>>>>

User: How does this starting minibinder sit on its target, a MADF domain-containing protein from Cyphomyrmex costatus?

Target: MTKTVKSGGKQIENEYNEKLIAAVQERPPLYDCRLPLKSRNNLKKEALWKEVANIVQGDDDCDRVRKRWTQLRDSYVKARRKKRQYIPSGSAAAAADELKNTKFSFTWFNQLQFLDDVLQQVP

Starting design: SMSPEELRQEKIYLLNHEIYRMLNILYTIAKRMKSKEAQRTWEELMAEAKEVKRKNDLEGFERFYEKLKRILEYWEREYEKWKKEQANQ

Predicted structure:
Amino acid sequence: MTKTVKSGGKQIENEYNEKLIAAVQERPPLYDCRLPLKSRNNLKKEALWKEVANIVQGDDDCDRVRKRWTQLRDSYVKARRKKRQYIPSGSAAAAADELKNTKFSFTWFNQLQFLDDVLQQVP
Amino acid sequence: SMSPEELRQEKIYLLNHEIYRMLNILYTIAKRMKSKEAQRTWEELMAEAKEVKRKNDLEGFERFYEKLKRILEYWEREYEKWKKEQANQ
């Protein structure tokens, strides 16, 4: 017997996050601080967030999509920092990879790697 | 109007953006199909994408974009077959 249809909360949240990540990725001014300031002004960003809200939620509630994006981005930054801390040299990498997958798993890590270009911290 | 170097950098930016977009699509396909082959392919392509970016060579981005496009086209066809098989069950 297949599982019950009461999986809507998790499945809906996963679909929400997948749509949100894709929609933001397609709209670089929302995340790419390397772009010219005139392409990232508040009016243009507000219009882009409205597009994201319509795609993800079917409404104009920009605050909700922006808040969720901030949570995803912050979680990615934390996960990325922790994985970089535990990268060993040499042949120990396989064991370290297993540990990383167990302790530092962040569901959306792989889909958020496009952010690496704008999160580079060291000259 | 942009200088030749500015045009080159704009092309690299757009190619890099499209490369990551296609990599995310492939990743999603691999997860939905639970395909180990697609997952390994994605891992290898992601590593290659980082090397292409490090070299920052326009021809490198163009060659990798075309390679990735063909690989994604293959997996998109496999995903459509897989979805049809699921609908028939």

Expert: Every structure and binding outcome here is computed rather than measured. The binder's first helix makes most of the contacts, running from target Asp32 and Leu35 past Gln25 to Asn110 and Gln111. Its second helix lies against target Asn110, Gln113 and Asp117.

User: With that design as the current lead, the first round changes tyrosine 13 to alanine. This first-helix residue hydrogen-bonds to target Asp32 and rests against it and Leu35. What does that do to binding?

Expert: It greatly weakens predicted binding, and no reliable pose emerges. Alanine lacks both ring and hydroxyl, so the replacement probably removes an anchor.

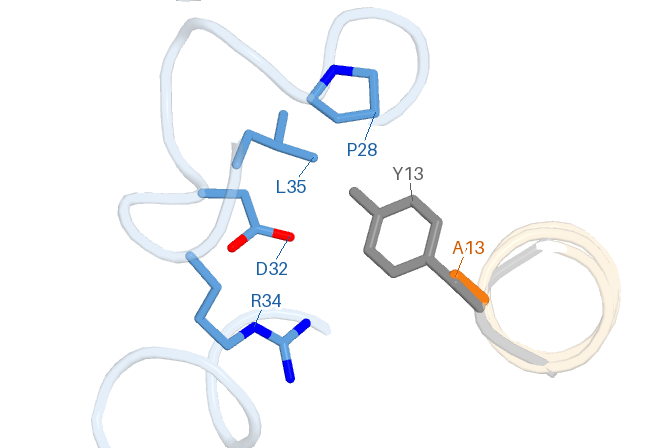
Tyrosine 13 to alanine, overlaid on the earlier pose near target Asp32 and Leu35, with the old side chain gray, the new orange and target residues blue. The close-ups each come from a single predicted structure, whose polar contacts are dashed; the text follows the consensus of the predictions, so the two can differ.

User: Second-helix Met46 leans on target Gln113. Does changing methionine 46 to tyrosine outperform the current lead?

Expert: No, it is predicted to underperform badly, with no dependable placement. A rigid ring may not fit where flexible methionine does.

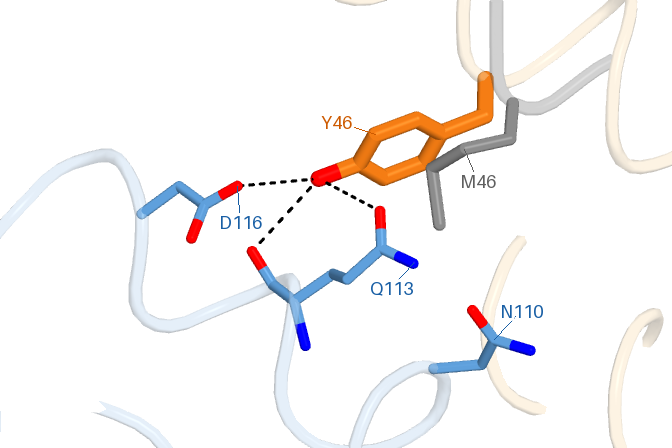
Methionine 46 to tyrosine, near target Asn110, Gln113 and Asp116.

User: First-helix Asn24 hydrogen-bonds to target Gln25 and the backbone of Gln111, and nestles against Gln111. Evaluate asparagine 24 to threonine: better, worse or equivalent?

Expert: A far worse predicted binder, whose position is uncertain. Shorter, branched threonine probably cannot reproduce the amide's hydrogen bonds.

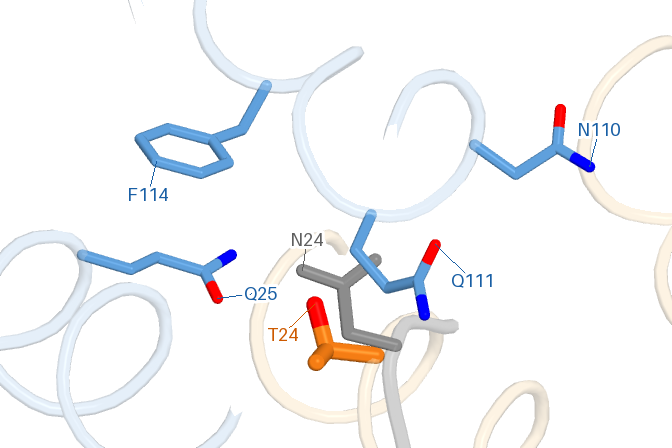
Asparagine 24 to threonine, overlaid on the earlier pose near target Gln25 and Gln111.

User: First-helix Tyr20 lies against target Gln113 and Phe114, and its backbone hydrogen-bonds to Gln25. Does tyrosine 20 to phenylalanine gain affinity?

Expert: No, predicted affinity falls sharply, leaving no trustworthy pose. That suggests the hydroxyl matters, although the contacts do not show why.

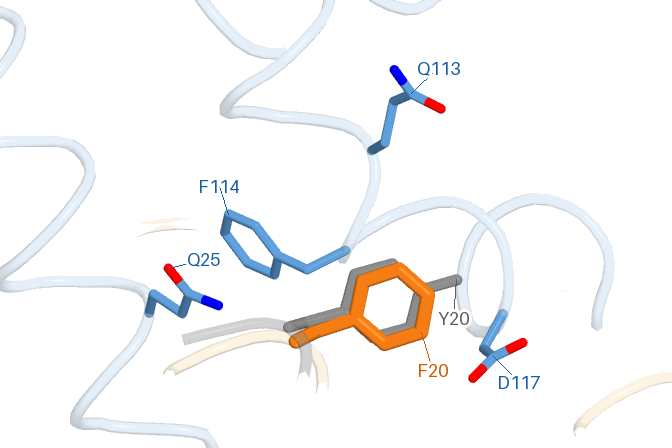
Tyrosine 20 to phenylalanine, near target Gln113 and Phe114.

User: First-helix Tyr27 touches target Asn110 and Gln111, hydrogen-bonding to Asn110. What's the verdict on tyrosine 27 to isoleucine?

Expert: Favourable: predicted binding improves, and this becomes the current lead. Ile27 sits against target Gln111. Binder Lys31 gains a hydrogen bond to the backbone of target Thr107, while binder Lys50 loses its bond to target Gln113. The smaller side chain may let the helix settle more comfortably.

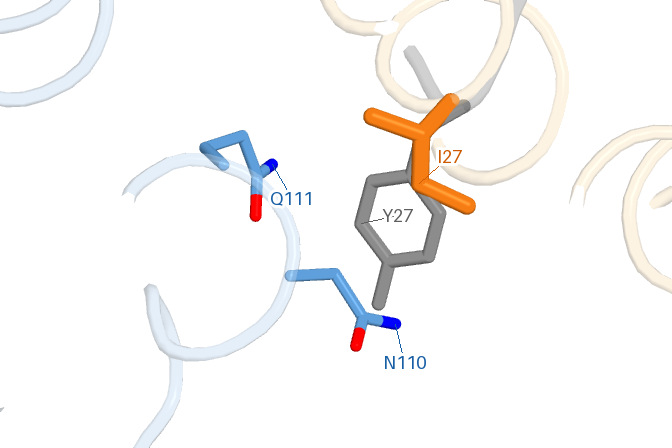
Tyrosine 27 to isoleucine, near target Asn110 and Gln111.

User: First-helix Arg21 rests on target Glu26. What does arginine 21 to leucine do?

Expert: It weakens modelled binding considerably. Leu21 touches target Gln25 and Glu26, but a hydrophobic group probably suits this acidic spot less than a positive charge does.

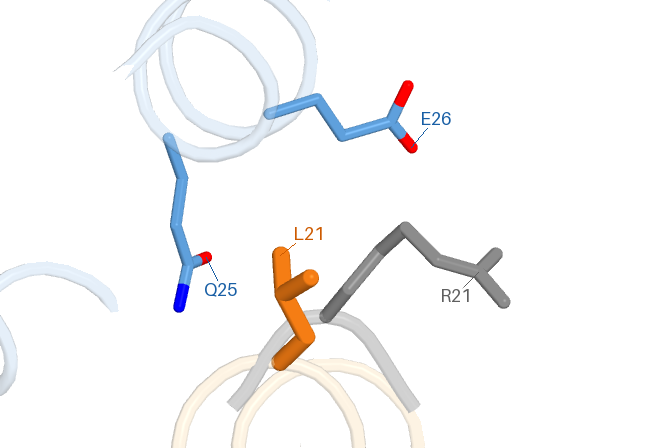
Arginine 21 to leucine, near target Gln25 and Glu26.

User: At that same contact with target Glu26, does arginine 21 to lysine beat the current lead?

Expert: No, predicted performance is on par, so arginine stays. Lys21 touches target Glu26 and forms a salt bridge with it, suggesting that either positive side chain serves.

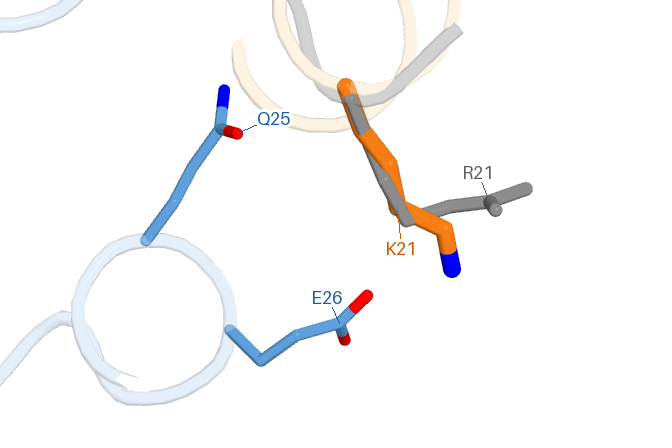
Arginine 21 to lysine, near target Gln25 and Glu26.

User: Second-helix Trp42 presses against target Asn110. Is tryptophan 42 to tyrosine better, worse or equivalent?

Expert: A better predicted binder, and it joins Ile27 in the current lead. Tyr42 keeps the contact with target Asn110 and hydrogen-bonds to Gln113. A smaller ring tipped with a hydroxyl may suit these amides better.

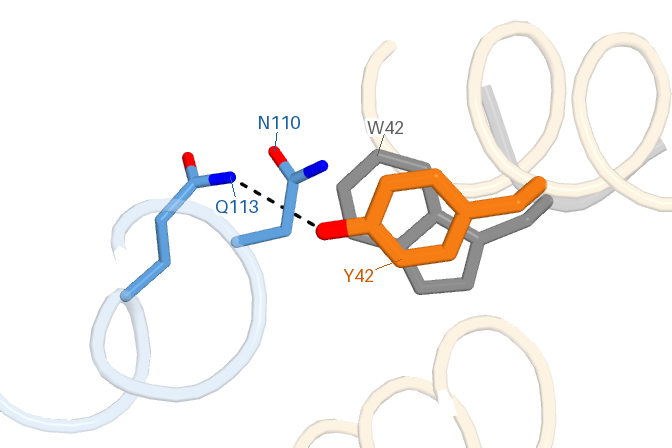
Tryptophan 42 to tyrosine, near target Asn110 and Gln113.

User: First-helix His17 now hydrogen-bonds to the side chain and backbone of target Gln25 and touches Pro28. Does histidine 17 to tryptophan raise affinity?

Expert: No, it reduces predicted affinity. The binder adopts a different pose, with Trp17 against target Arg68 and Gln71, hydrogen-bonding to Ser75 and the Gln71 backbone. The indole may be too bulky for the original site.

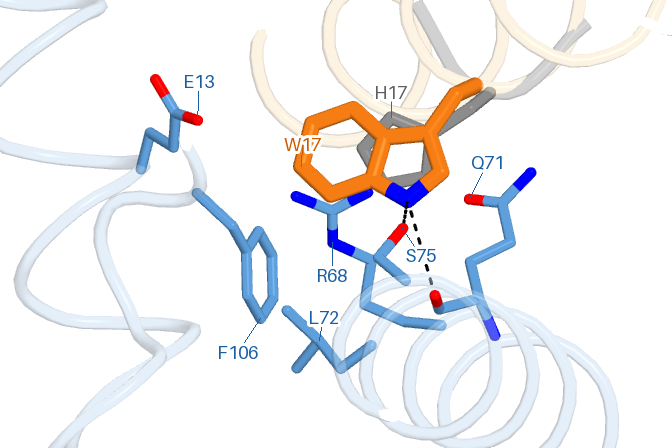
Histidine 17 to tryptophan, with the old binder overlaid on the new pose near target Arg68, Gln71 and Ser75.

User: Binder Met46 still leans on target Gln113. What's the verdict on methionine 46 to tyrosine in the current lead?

<<<<

TASK TO CARRY OUT: Find the string "isoleucine" in the entries above. Copy each line where it occurs.

PROBLEM SOLUTION:
User: First-helix Tyr27 touches target Asn110 and Gln111, hydrogen-bonding to Asn110. What's the verdict on tyrosine 27 to isoleucine?
Tyrosine 27 to isoleucine, near target Asn110 and Gln111.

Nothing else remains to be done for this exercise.